Except for Wal-Mart customers. They want cheap. Unless you enjoy pain you don’t want them.
3. Talk with business owners who are not photographers.
If you are retired and doing photography for fun that’s great. If you like working 50 hours a week in a cubical and doing photography on the side so you can play the role of the starving artist that’s fine for you. But if you are wanting to make money with your photography so you can do this all the time you you need to get a very important concept thru your mind.
You are a business owner and photography is a business. If you think your art is not a business then you have already failed.
Talk to other people who own businesses and learn from them. You have the same challenges they have. Marketing, accounting, contracts, customer relations, taxes, legal hurdles, idiots, logistics, all these and more. You need to deal with ’em. Associate with others who have been there and are succeeding.
If you are fortunate enough to have a strong coworking community in your area investigate them and join if they are not sketchy. Here in Fort Collins we have the Cohere Coworking Community – of which I am a member. One of the best business decisions I’ve ever made.

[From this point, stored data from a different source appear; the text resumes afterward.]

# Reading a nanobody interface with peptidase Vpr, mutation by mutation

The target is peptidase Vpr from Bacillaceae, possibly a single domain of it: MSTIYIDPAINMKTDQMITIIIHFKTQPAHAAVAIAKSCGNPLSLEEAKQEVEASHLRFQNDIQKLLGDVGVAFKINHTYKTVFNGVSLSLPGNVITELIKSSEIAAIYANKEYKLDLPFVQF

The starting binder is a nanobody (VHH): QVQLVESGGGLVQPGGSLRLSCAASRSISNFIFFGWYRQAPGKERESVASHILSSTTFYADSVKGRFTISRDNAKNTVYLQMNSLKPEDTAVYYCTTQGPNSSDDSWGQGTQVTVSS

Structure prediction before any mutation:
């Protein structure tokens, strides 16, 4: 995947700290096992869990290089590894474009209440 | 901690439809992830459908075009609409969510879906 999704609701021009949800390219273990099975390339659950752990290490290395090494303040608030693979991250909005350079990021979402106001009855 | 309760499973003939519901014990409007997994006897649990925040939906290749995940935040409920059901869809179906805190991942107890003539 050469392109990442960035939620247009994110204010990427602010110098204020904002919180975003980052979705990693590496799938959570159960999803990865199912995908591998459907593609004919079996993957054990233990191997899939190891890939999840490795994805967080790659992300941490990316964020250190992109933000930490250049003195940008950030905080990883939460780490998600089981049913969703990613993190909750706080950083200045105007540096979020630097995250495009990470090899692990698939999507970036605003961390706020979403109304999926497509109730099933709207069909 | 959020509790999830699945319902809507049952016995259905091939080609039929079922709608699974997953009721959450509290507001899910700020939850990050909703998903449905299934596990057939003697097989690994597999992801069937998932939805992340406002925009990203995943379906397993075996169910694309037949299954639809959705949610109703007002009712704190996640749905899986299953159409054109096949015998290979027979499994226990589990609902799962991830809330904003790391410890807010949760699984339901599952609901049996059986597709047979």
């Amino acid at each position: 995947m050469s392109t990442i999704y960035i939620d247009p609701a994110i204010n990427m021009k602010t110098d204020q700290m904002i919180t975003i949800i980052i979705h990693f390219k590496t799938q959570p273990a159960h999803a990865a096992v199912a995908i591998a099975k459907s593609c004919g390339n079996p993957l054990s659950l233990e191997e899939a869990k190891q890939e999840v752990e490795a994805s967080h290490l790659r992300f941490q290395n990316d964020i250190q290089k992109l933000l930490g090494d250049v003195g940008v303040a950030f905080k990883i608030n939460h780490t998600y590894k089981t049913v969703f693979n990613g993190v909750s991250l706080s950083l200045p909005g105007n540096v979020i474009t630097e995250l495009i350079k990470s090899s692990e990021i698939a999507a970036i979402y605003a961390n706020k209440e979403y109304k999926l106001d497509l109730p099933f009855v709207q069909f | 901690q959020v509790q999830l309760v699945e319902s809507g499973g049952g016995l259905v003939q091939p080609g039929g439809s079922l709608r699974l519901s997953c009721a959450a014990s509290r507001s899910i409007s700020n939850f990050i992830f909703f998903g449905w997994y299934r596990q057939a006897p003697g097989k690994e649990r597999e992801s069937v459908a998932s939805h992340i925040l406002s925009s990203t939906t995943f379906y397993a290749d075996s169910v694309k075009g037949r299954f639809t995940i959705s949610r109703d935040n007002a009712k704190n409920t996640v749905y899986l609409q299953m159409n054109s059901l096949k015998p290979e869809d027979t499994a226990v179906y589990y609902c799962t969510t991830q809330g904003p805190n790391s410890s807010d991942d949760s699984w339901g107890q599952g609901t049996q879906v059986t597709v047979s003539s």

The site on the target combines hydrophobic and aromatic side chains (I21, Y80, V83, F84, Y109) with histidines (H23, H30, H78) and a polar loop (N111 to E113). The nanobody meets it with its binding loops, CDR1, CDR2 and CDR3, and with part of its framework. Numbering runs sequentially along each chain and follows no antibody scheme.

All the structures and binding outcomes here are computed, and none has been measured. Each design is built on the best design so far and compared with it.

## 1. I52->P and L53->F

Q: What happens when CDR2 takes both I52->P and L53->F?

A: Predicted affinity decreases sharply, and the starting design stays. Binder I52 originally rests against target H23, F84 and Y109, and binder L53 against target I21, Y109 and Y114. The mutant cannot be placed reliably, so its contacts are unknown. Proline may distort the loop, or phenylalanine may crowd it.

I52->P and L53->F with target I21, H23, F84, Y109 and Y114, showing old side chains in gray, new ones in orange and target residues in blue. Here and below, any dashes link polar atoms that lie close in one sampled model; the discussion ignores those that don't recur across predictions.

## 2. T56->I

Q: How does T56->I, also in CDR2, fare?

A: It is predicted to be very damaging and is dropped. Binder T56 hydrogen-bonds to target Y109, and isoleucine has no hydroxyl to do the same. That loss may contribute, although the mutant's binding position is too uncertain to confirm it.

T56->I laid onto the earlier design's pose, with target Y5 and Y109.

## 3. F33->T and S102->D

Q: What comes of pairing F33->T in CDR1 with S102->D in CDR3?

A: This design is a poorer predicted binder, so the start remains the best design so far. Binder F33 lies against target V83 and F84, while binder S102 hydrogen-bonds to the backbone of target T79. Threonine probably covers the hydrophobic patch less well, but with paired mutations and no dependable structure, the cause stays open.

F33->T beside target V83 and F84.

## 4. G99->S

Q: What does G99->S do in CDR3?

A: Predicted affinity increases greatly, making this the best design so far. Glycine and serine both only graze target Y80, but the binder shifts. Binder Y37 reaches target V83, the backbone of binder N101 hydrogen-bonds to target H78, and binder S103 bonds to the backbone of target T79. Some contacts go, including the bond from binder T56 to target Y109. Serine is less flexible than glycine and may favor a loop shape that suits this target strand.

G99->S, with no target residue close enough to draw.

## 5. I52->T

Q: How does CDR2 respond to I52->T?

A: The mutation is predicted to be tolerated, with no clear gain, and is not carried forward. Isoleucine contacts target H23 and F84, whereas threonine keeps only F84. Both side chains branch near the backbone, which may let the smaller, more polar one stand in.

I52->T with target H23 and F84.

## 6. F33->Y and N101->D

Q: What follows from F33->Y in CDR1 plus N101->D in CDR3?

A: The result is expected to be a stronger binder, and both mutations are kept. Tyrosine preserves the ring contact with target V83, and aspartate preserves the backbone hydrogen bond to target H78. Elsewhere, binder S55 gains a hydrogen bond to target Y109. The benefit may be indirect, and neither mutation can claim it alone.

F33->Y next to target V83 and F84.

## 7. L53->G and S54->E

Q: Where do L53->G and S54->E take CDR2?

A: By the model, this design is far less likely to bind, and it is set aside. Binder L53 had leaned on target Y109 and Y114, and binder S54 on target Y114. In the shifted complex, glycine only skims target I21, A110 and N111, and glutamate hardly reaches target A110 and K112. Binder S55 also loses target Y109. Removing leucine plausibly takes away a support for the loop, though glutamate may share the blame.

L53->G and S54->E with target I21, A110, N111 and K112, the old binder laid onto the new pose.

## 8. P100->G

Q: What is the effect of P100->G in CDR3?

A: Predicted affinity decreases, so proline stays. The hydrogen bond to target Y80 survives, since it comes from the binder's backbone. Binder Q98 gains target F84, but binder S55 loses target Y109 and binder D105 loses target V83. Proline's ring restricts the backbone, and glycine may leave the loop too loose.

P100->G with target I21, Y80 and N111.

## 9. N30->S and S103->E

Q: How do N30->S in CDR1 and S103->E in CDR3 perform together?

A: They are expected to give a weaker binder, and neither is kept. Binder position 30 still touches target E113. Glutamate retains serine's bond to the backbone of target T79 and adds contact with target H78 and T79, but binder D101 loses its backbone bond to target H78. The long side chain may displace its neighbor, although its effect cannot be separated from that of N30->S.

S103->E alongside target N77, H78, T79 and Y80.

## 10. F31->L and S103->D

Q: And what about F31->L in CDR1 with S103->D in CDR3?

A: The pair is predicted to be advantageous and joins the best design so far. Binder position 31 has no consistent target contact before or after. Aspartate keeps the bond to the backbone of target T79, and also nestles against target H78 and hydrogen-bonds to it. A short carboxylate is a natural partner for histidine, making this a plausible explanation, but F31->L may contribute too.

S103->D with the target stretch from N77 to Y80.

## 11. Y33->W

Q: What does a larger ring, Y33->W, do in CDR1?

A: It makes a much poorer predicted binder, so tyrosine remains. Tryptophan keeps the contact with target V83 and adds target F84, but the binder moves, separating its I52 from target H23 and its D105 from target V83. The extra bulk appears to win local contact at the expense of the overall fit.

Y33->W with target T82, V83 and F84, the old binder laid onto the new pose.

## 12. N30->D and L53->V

4. Hang out with other photographers, ask them questions and answer questions for them.
Don’t have the attitude that other photographers are you competition and are going to steal something (ideas, clients, your 500mm lens) from you. That’s wrong.

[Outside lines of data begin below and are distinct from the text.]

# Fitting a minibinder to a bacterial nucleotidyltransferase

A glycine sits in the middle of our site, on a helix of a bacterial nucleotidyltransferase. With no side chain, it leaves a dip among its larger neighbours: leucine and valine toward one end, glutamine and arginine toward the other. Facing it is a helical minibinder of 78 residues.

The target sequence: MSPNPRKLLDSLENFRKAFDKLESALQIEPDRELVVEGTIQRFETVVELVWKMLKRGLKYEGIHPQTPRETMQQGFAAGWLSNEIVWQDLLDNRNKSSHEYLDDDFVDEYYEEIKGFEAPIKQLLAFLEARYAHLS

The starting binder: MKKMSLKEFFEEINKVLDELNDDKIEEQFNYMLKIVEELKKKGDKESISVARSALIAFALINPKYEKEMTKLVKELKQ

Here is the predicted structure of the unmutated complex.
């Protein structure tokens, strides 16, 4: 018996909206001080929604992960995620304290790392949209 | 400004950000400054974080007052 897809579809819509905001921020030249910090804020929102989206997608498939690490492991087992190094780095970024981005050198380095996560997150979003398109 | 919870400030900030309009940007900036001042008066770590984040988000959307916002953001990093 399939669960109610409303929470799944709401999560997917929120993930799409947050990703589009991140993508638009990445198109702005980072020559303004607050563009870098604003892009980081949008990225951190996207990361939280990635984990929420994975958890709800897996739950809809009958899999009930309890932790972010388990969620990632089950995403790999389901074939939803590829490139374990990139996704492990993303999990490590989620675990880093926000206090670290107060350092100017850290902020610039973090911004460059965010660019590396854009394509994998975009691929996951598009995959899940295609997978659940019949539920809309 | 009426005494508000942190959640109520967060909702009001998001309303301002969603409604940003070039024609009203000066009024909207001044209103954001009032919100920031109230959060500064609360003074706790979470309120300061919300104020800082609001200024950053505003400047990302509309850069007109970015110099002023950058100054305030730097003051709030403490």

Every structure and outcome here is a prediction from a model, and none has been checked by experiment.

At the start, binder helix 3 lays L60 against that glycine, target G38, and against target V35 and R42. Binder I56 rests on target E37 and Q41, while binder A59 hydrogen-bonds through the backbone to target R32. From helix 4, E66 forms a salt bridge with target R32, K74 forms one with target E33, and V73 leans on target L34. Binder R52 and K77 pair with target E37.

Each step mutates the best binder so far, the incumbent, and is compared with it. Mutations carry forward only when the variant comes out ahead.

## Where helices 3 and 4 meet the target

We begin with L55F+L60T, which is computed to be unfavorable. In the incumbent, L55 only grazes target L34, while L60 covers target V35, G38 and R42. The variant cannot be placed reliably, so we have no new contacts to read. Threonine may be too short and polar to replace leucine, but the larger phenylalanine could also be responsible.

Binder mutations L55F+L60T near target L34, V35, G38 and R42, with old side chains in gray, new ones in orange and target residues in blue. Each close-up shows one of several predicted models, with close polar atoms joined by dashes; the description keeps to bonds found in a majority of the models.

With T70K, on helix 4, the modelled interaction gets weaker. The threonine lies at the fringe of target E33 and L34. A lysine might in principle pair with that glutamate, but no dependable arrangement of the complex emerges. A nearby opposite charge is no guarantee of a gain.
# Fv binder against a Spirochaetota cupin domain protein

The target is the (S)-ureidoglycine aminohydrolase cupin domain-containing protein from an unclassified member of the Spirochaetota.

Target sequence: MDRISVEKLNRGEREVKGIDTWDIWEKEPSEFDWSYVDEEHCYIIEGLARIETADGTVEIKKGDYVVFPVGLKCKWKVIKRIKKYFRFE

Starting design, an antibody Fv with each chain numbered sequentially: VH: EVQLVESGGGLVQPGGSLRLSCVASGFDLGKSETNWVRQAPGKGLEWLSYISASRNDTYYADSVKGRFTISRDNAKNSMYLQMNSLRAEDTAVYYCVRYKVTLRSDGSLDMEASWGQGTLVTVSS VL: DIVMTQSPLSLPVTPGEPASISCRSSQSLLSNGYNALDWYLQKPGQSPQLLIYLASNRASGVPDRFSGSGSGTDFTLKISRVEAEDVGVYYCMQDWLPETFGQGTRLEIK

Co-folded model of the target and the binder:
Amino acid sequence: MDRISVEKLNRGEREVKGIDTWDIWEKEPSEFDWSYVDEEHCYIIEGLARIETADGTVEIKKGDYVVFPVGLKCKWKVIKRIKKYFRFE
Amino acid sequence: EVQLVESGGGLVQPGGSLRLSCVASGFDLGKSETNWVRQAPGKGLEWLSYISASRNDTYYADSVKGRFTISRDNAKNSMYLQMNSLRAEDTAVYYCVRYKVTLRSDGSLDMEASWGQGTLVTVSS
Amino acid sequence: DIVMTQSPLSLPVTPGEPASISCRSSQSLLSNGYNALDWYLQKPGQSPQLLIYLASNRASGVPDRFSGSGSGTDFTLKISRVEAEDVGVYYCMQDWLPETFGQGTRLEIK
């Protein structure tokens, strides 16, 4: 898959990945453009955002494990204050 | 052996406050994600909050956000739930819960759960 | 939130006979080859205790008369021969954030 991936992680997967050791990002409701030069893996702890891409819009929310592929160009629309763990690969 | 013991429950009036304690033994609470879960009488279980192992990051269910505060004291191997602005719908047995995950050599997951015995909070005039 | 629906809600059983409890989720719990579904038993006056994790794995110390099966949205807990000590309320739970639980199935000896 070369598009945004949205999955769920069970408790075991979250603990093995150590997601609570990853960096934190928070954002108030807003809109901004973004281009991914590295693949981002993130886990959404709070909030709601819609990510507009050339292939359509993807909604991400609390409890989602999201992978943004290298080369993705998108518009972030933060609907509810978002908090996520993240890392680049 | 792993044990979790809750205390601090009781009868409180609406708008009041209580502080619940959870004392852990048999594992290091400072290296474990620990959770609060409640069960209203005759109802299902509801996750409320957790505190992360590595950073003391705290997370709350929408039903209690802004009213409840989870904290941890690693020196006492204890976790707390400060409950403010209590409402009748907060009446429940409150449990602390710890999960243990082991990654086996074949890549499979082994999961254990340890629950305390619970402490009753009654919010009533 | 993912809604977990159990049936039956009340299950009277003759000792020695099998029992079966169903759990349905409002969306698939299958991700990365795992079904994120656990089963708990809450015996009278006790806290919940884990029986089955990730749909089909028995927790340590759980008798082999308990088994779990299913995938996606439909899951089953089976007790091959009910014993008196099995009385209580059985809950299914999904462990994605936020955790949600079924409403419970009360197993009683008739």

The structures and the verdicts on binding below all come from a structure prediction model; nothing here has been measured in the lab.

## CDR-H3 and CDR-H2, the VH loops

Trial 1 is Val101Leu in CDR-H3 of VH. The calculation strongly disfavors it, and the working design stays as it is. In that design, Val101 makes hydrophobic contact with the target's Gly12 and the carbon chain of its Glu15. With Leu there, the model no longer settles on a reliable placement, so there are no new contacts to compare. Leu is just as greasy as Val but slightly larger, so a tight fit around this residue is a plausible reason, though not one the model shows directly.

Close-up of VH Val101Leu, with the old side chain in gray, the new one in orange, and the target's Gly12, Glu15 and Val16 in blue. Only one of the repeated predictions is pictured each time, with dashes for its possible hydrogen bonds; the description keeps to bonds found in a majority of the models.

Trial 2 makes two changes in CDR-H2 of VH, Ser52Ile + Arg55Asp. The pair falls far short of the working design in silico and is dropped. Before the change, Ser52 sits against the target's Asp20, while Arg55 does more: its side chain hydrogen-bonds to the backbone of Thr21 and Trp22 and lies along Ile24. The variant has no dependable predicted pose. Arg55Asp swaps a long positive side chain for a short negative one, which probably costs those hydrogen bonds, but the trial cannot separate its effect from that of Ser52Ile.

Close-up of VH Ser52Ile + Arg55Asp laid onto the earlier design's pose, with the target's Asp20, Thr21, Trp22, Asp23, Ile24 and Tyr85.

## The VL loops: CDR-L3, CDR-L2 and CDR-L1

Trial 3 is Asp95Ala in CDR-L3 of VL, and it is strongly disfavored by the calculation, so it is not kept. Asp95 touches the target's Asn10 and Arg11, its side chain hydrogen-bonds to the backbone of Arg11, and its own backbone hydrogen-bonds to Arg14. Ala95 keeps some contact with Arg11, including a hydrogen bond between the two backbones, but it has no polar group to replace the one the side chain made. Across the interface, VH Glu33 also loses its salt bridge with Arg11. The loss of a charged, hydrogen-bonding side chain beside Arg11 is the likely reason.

Other photographers are not your competition if you have developed your own style. If there is something unique about your photography that reflects in your images then no one can compete with that.

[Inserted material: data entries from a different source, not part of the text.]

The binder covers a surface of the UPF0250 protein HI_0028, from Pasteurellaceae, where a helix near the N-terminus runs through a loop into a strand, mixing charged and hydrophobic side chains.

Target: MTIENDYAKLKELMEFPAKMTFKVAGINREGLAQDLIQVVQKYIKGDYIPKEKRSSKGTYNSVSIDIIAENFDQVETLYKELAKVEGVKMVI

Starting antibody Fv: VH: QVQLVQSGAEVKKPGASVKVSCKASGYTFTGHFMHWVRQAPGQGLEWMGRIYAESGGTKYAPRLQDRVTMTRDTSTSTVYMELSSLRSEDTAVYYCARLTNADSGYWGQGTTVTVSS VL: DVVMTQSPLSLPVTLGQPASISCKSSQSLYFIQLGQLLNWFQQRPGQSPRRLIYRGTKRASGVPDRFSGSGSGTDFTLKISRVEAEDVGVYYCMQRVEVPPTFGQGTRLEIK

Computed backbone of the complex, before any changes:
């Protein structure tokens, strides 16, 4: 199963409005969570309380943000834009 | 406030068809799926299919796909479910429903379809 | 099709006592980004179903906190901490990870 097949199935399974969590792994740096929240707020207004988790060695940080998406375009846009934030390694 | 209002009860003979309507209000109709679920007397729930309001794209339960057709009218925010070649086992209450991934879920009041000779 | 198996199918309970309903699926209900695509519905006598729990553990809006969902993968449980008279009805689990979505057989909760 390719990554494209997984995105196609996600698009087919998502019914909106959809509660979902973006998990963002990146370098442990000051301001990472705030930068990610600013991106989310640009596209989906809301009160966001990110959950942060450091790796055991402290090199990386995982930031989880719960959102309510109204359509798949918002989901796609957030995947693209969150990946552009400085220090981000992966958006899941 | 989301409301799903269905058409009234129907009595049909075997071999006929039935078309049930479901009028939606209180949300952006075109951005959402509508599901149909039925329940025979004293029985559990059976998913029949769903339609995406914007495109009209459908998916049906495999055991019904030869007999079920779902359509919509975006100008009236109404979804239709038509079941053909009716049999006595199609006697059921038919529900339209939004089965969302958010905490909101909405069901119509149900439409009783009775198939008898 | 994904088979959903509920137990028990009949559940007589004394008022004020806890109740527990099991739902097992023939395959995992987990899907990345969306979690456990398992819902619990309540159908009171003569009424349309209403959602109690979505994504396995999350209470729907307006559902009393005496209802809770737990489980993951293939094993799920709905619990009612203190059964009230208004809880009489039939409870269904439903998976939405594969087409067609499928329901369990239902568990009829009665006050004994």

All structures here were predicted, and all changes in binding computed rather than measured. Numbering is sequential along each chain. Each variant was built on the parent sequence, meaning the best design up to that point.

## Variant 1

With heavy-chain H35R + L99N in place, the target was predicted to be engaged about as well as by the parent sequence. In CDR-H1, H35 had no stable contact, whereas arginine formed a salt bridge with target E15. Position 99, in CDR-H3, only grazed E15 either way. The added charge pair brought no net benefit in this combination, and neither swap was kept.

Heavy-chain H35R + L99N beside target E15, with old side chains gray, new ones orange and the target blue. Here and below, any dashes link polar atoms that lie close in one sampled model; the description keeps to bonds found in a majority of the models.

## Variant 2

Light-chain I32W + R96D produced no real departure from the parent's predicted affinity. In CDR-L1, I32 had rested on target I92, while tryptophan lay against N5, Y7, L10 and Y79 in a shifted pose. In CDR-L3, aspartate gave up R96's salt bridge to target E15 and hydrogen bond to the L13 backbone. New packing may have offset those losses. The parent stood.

Take opportunities to teach things to other photographers and non-photographers as well. Being seen as a teacher means being seen as an expert. Being a teacher builds your reputation and visibility. Being a teacher gives you a chance to help others and when you help others, others will help you.
You will learn many things from other photographers. I happily give credit to some of the gang in Northern Colorado Profession Photographers for teaching me. We also get together monthly to critique each others photographs. This is one of the best things ever.
Which brings me to . . .
5. Get other photographers to critique your art and listen to what they say.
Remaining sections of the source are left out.